:: The task ::
The answer is to be the lines below that lie between the line holding "Each mutant was" and the line holding "## Q27L, M62L and Y65W", inclusive, transcribed exactly and free of pictures.

(Collection entries)
- Opening Delimiter -

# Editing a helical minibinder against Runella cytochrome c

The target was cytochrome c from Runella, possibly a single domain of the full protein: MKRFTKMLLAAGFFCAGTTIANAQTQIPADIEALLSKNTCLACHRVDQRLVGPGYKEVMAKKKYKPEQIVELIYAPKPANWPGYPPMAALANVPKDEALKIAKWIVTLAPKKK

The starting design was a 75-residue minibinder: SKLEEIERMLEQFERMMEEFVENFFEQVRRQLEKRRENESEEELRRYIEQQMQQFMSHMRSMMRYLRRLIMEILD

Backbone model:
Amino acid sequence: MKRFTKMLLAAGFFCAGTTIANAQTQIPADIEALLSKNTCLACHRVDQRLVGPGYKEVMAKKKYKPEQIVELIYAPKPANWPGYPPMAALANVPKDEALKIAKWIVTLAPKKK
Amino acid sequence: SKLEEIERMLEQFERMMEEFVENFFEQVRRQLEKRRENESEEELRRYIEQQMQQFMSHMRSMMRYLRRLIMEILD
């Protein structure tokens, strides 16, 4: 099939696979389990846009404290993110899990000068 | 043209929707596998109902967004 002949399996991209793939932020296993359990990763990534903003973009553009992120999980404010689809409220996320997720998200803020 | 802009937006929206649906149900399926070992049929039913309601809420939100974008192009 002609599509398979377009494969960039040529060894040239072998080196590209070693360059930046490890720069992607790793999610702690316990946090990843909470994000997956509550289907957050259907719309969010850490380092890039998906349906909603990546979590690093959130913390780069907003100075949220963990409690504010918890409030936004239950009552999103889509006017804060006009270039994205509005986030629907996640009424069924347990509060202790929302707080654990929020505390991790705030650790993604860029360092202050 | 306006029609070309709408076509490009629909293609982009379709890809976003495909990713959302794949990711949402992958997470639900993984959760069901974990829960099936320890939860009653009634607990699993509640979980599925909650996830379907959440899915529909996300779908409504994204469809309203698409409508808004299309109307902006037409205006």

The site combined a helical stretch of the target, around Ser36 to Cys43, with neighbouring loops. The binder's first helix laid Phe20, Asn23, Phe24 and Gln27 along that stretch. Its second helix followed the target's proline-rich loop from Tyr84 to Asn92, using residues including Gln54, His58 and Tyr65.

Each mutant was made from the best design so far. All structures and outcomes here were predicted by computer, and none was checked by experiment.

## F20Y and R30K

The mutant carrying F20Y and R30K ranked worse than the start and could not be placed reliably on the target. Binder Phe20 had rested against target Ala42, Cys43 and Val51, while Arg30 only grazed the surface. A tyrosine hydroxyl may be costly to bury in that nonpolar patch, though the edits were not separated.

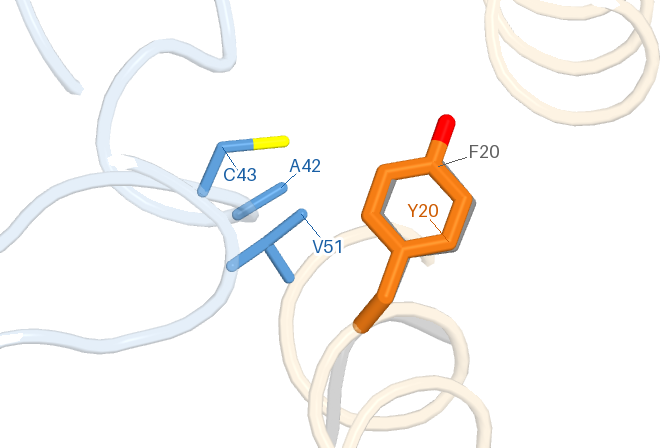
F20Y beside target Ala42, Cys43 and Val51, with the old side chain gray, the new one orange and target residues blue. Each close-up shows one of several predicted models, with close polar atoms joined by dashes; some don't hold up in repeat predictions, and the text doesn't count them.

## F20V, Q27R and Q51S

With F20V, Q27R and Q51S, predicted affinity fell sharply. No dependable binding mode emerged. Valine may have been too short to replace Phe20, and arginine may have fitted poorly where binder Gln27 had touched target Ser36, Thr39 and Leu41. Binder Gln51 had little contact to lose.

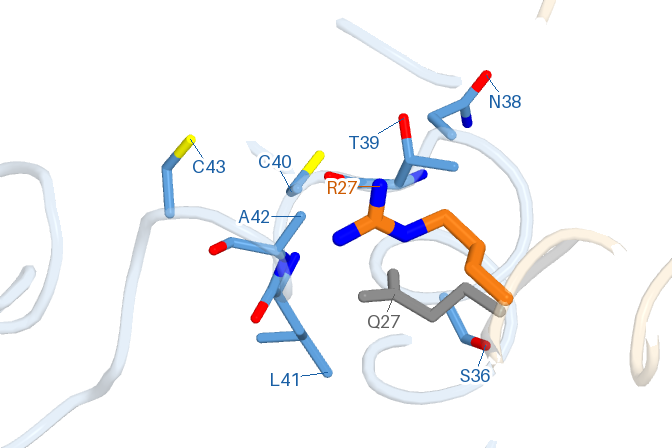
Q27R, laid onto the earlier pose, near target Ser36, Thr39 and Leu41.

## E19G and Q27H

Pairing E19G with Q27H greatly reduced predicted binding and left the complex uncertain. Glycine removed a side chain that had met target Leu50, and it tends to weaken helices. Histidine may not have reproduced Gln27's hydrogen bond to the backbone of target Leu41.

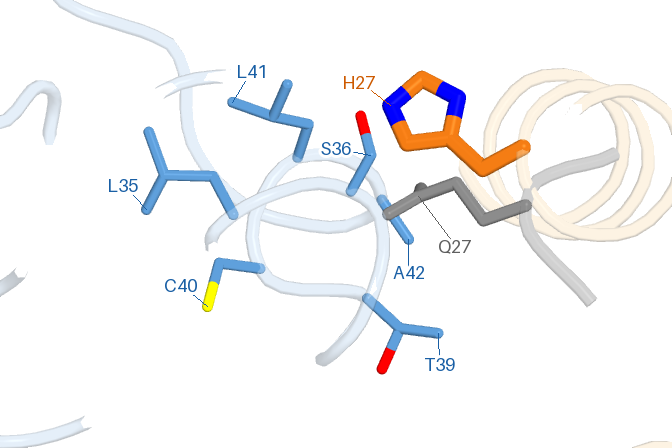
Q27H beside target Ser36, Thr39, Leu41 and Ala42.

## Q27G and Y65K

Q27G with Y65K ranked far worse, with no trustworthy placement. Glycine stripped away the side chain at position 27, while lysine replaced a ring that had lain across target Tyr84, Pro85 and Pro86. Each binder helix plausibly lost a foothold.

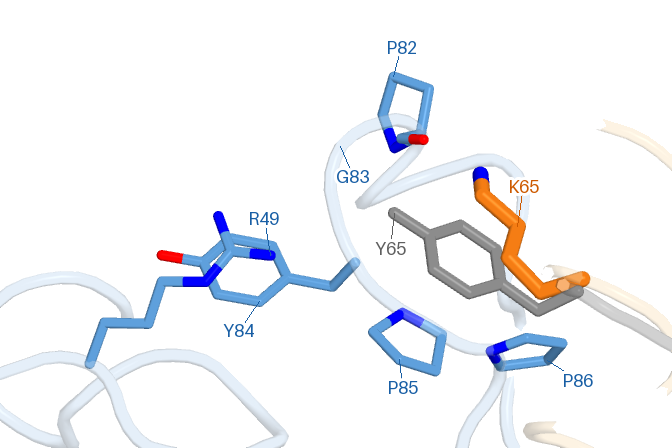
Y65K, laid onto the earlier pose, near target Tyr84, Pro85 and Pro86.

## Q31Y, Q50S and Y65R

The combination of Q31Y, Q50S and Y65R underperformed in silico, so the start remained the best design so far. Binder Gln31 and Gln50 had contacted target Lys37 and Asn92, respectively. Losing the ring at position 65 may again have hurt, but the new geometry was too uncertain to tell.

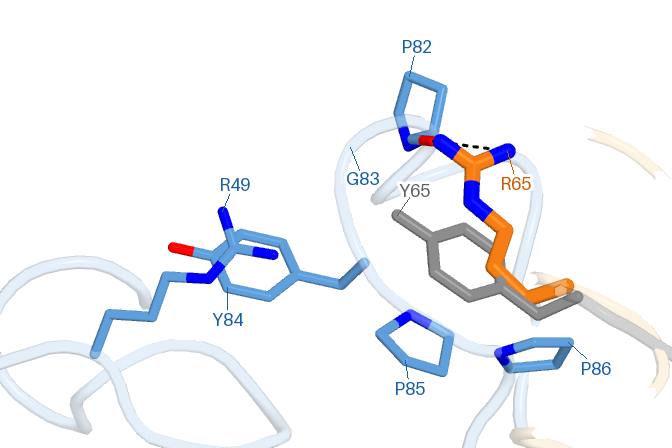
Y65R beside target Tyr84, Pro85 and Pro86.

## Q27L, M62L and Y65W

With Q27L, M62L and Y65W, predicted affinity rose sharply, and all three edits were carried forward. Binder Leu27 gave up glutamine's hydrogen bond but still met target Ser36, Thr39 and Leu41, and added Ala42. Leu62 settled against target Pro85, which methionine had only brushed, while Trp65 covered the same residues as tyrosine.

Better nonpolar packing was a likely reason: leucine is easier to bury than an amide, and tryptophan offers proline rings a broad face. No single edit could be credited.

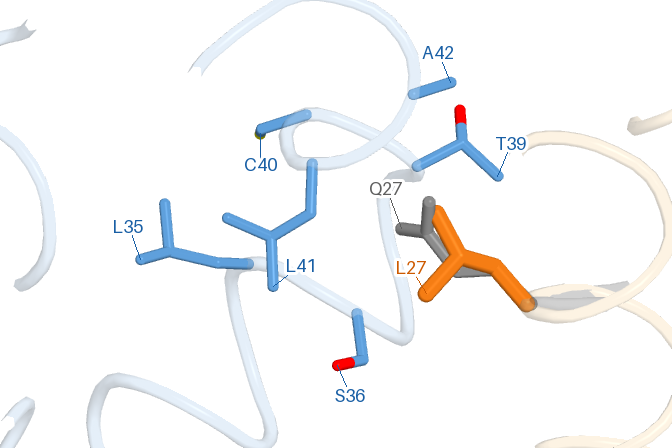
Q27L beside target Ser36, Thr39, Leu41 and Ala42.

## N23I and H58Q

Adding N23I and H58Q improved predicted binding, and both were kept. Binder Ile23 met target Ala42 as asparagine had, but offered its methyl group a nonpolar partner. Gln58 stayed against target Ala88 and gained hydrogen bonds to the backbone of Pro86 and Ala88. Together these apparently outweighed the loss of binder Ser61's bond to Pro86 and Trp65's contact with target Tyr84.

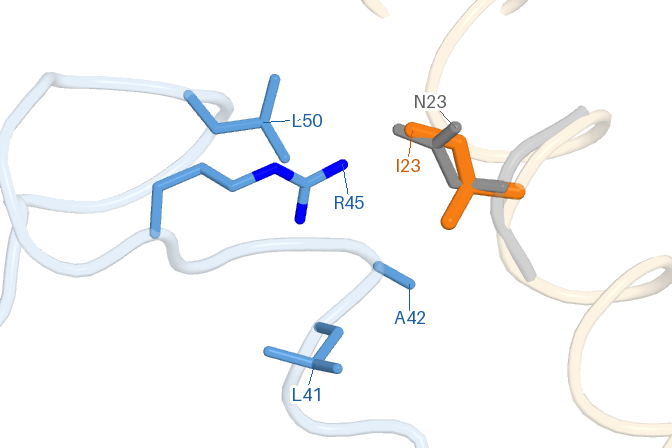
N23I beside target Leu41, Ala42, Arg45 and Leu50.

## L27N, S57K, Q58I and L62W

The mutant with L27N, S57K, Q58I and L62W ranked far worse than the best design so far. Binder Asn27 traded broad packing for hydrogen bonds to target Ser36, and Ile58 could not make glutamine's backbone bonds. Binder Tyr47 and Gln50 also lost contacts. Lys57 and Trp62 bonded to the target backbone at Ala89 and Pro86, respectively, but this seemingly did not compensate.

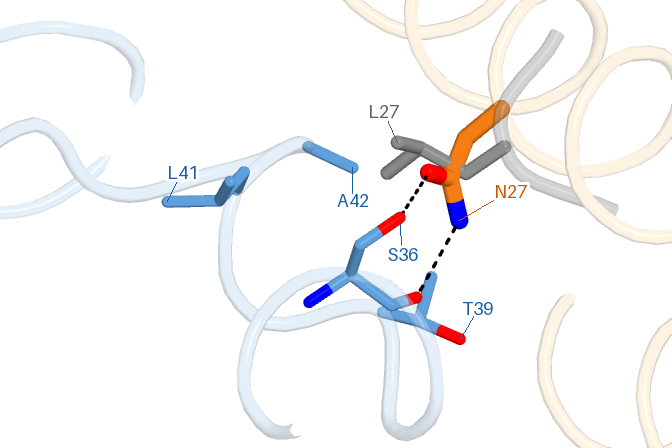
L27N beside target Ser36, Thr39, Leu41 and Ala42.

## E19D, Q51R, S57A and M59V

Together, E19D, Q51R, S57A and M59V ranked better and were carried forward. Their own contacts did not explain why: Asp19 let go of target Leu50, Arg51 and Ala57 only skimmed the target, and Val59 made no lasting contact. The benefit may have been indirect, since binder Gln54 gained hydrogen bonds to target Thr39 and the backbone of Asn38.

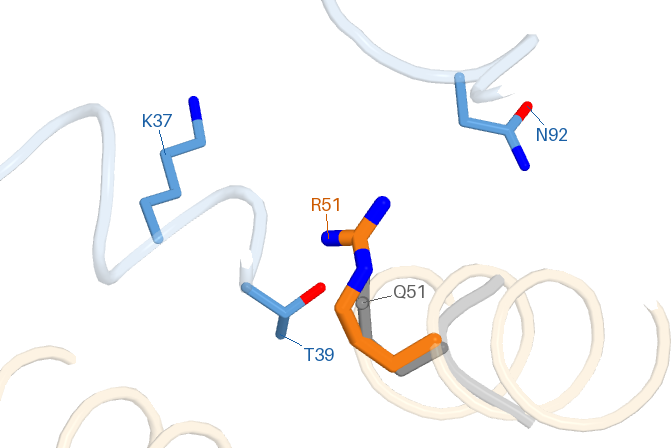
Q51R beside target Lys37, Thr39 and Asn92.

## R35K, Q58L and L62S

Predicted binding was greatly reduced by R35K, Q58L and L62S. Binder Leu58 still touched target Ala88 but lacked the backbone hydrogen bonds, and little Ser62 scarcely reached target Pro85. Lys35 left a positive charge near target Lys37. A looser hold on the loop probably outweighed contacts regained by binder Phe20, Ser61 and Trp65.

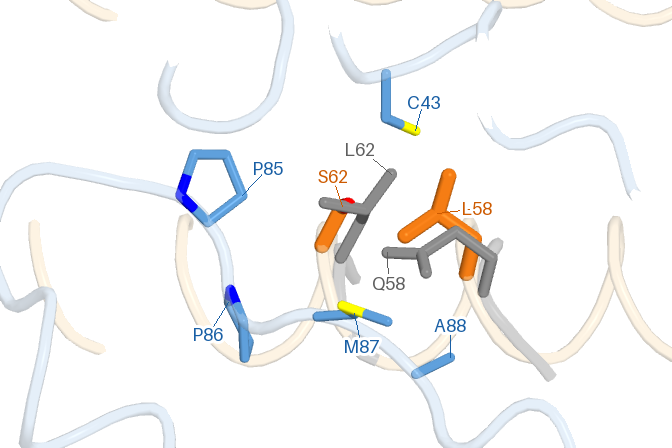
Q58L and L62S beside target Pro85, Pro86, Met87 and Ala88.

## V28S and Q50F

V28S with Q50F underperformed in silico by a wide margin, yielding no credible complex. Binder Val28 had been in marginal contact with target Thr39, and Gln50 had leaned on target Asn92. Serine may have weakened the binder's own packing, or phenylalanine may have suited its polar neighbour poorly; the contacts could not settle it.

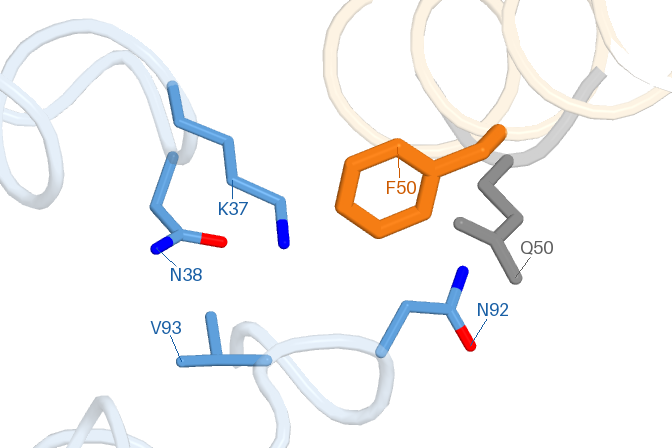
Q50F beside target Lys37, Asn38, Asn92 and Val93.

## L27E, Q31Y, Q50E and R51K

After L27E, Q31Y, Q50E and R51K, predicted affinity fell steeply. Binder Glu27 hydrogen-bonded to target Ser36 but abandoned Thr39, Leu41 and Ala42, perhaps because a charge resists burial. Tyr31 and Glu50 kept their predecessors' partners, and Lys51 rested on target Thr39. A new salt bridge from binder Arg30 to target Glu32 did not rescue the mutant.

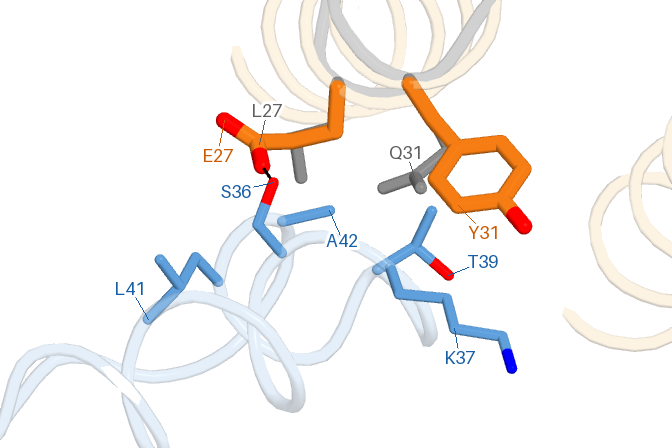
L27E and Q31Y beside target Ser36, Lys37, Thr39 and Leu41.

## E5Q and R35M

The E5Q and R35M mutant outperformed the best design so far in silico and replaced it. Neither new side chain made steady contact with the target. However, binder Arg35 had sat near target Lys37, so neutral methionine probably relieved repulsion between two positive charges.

- Closing Delimiter -

:: Response for this exercise ::
Each mutant was made from the best design so far. All structures and outcomes here were predicted by computer, and none was checked by experiment.

## F20Y and R30K

The mutant carrying F20Y and R30K ranked worse than the start and could not be placed reliably on the target. Binder Phe20 had rested against target Ala42, Cys43 and Val51, while Arg30 only grazed the surface. A tyrosine hydroxyl may be costly to bury in that nonpolar patch, though the edits were not separated.

F20Y beside target Ala42, Cys43 and Val51, with the old side chain gray, the new one orange and target residues blue. Each close-up shows one of several predicted models, with close polar atoms joined by dashes; some don't hold up in repeat predictions, and the text doesn't count them.

## F20V, Q27R and Q51S

With F20V, Q27R and Q51S, predicted affinity fell sharply. No dependable binding mode emerged. Valine may have been too short to replace Phe20, and arginine may have fitted poorly where binder Gln27 had touched target Ser36, Thr39 and Leu41. Binder Gln51 had little contact to lose.

Q27R, laid onto the earlier pose, near target Ser36, Thr39 and Leu41.

## E19G and Q27H

Pairing E19G with Q27H greatly reduced predicted binding and left the complex uncertain. Glycine removed a side chain that had met target Leu50, and it tends to weaken helices. Histidine may not have reproduced Gln27's hydrogen bond to the backbone of target Leu41.

Q27H beside target Ser36, Thr39, Leu41 and Ala42.

## Q27G and Y65K

Q27G with Y65K ranked far worse, with no trustworthy placement. Glycine stripped away the side chain at position 27, while lysine replaced a ring that had lain across target Tyr84, Pro85 and Pro86. Each binder helix plausibly lost a foothold.

Y65K, laid onto the earlier pose, near target Tyr84, Pro85 and Pro86.

## Q31Y, Q50S and Y65R

The combination of Q31Y, Q50S and Y65R underperformed in silico, so the start remained the best design so far. Binder Gln31 and Gln50 had contacted target Lys37 and Asn92, respectively. Losing the ring at position 65 may again have hurt, but the new geometry was too uncertain to tell.

Y65R beside target Tyr84, Pro85 and Pro86.

## Q27L, M62L and Y65W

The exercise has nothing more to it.